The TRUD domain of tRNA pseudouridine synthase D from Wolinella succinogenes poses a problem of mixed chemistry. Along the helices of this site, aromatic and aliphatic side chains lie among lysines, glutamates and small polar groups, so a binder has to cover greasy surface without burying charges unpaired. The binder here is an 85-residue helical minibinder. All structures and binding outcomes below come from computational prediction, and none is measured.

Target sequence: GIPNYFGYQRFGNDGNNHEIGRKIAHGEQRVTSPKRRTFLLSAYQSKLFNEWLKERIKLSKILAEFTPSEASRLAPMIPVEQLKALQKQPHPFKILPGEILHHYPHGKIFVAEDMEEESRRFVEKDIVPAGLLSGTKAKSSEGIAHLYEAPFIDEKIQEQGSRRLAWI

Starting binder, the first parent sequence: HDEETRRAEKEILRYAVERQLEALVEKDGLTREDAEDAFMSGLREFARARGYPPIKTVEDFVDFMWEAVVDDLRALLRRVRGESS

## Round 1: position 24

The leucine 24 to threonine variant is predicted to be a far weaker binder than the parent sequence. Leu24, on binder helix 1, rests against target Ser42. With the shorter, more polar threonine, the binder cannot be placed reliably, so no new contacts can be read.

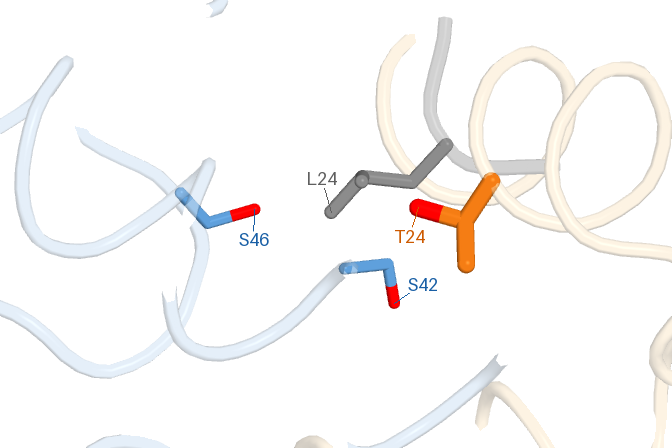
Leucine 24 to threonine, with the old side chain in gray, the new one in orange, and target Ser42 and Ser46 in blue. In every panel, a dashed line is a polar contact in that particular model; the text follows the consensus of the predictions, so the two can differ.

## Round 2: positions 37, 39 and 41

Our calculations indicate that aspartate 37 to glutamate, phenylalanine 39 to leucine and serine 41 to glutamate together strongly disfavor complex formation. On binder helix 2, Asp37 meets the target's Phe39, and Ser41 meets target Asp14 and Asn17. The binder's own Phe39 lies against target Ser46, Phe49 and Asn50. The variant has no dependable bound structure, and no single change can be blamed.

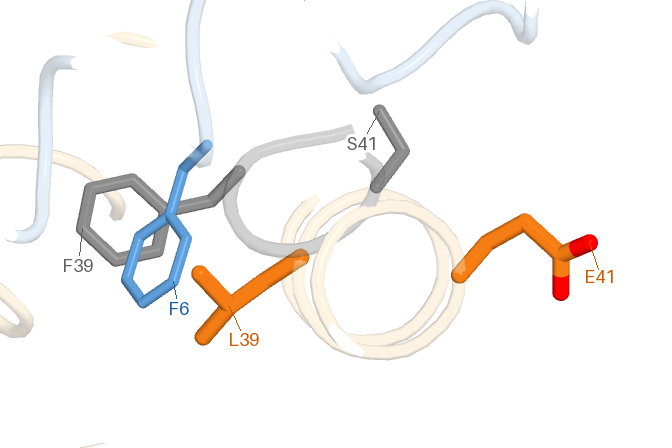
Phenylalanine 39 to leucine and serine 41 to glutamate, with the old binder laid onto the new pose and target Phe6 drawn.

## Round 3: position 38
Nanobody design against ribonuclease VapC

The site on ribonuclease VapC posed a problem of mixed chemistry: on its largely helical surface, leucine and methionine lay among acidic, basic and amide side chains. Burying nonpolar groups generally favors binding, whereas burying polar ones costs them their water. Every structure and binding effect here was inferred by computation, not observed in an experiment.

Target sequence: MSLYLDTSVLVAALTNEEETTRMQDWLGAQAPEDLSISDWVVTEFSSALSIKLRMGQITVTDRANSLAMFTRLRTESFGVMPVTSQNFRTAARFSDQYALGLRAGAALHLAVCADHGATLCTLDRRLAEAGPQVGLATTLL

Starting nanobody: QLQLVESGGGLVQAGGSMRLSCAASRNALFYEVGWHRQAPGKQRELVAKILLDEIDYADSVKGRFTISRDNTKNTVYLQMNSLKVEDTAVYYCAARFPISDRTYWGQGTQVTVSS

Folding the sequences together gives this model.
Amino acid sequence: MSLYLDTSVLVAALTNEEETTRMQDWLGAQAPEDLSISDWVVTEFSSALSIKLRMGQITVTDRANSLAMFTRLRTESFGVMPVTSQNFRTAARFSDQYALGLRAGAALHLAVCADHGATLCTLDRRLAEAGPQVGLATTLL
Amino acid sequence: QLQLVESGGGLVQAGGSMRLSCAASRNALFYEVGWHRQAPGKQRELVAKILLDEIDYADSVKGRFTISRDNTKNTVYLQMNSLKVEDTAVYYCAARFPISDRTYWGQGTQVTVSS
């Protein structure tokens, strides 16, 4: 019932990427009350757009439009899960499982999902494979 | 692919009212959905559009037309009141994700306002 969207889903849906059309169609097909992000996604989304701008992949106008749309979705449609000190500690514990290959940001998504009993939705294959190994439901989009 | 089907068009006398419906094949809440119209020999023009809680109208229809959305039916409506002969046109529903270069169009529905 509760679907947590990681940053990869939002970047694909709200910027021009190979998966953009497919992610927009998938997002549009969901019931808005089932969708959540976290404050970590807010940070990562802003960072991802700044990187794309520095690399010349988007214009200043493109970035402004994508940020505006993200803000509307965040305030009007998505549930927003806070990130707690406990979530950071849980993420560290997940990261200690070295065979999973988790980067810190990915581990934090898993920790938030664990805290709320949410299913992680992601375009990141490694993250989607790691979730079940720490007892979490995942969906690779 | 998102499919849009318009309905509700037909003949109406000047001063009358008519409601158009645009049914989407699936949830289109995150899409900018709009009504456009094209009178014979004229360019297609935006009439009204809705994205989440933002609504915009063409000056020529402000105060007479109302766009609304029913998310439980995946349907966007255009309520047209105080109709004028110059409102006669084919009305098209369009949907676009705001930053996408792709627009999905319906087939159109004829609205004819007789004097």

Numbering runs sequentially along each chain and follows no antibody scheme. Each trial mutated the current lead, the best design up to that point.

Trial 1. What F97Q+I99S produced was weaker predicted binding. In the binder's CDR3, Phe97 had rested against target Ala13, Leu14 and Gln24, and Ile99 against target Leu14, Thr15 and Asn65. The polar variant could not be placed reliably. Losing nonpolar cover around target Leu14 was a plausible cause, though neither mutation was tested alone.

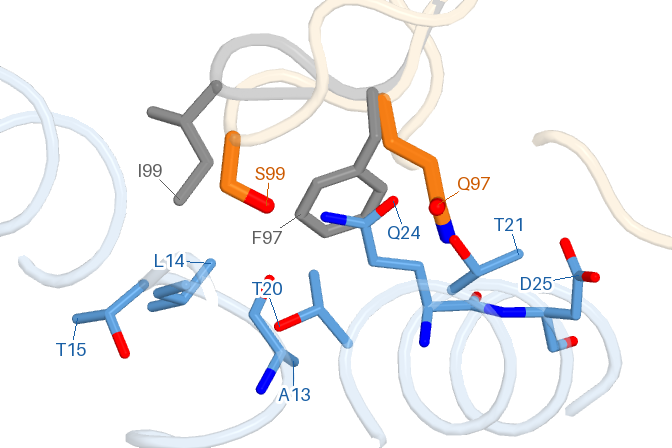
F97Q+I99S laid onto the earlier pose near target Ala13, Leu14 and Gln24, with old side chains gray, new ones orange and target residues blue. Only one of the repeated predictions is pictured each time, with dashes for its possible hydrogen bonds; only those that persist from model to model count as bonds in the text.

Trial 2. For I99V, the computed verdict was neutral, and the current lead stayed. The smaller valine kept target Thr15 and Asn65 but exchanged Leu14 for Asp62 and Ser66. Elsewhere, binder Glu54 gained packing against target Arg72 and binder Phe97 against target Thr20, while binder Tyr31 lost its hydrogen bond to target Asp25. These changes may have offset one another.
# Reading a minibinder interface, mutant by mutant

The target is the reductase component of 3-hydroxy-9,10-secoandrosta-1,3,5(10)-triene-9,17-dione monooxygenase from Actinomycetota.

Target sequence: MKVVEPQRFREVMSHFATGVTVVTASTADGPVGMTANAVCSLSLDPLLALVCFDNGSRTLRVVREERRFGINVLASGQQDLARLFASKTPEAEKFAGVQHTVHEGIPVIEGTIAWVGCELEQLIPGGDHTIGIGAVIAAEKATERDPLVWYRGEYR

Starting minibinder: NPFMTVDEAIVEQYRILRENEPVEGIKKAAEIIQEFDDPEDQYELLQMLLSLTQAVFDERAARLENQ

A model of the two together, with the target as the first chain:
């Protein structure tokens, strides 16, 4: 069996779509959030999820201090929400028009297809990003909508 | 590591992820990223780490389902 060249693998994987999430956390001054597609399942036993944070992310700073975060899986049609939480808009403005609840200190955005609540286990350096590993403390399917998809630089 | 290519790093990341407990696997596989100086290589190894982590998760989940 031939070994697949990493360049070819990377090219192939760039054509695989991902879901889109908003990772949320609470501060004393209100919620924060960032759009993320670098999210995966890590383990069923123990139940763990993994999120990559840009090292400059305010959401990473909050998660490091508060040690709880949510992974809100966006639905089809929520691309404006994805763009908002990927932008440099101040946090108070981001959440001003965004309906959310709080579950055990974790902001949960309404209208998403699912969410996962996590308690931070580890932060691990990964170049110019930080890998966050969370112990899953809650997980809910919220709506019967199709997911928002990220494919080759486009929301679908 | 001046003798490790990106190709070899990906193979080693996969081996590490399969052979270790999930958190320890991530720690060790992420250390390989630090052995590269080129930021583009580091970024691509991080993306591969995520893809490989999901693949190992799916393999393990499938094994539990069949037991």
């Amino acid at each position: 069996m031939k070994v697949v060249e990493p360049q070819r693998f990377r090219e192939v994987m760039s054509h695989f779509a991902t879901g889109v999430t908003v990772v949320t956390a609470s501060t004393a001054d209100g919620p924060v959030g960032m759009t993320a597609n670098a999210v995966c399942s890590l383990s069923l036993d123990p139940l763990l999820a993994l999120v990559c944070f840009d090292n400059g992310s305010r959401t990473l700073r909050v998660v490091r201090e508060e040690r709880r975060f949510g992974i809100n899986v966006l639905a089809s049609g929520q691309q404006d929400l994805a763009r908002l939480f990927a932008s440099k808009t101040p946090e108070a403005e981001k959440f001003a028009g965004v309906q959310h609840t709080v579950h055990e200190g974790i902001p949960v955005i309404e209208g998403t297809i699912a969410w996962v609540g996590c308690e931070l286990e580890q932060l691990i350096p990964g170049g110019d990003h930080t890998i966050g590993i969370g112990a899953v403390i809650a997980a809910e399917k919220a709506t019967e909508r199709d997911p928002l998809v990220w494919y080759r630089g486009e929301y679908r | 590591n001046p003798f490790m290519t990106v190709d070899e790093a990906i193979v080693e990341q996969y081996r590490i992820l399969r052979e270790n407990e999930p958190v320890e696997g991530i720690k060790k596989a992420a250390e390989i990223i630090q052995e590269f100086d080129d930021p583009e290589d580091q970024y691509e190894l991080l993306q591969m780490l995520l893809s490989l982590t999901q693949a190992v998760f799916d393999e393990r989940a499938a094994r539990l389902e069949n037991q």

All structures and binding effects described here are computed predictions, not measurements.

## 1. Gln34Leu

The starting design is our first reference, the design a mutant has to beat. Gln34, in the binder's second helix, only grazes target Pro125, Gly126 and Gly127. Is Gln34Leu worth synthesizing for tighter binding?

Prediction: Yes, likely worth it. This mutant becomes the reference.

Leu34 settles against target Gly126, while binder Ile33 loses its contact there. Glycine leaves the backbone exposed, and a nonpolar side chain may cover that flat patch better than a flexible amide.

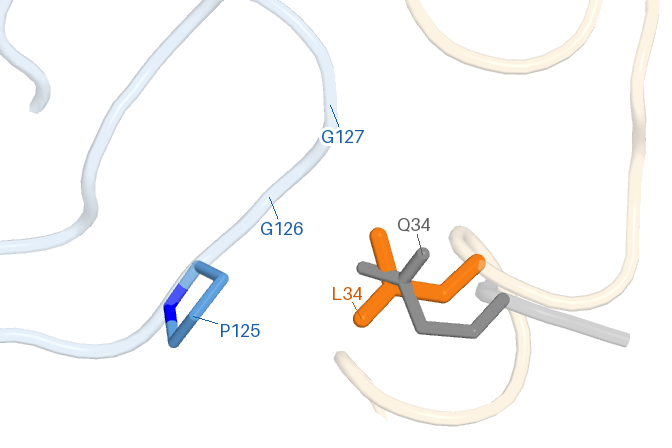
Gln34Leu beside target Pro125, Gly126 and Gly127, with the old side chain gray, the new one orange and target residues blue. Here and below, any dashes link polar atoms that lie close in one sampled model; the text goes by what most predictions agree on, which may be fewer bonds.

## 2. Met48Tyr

» **YOUR GOAL**: Write out every line in the data that holds the string "blue".

» **OUTPUT OF THE EXERCISE**:
Leucine 24 to threonine, with the old side chain in gray, the new one in orange, and target Ser42 and Ser46 in blue. In every panel, a dashed line is a polar contact in that particular model; the text follows the consensus of the predictions, so the two can differ.
F97Q+I99S laid onto the earlier pose near target Ala13, Leu14 and Gln24, with old side chains gray, new ones orange and target residues blue. Only one of the repeated predictions is pictured each time, with dashes for its possible hydrogen bonds; only those that persist from model to model count as bonds in the text.
Gln34Leu beside target Pro125, Gly126 and Gly127, with the old side chain gray, the new one orange and target residues blue. Here and below, any dashes link polar atoms that lie close in one sampled model; the text goes by what most predictions agree on, which may be fewer bonds.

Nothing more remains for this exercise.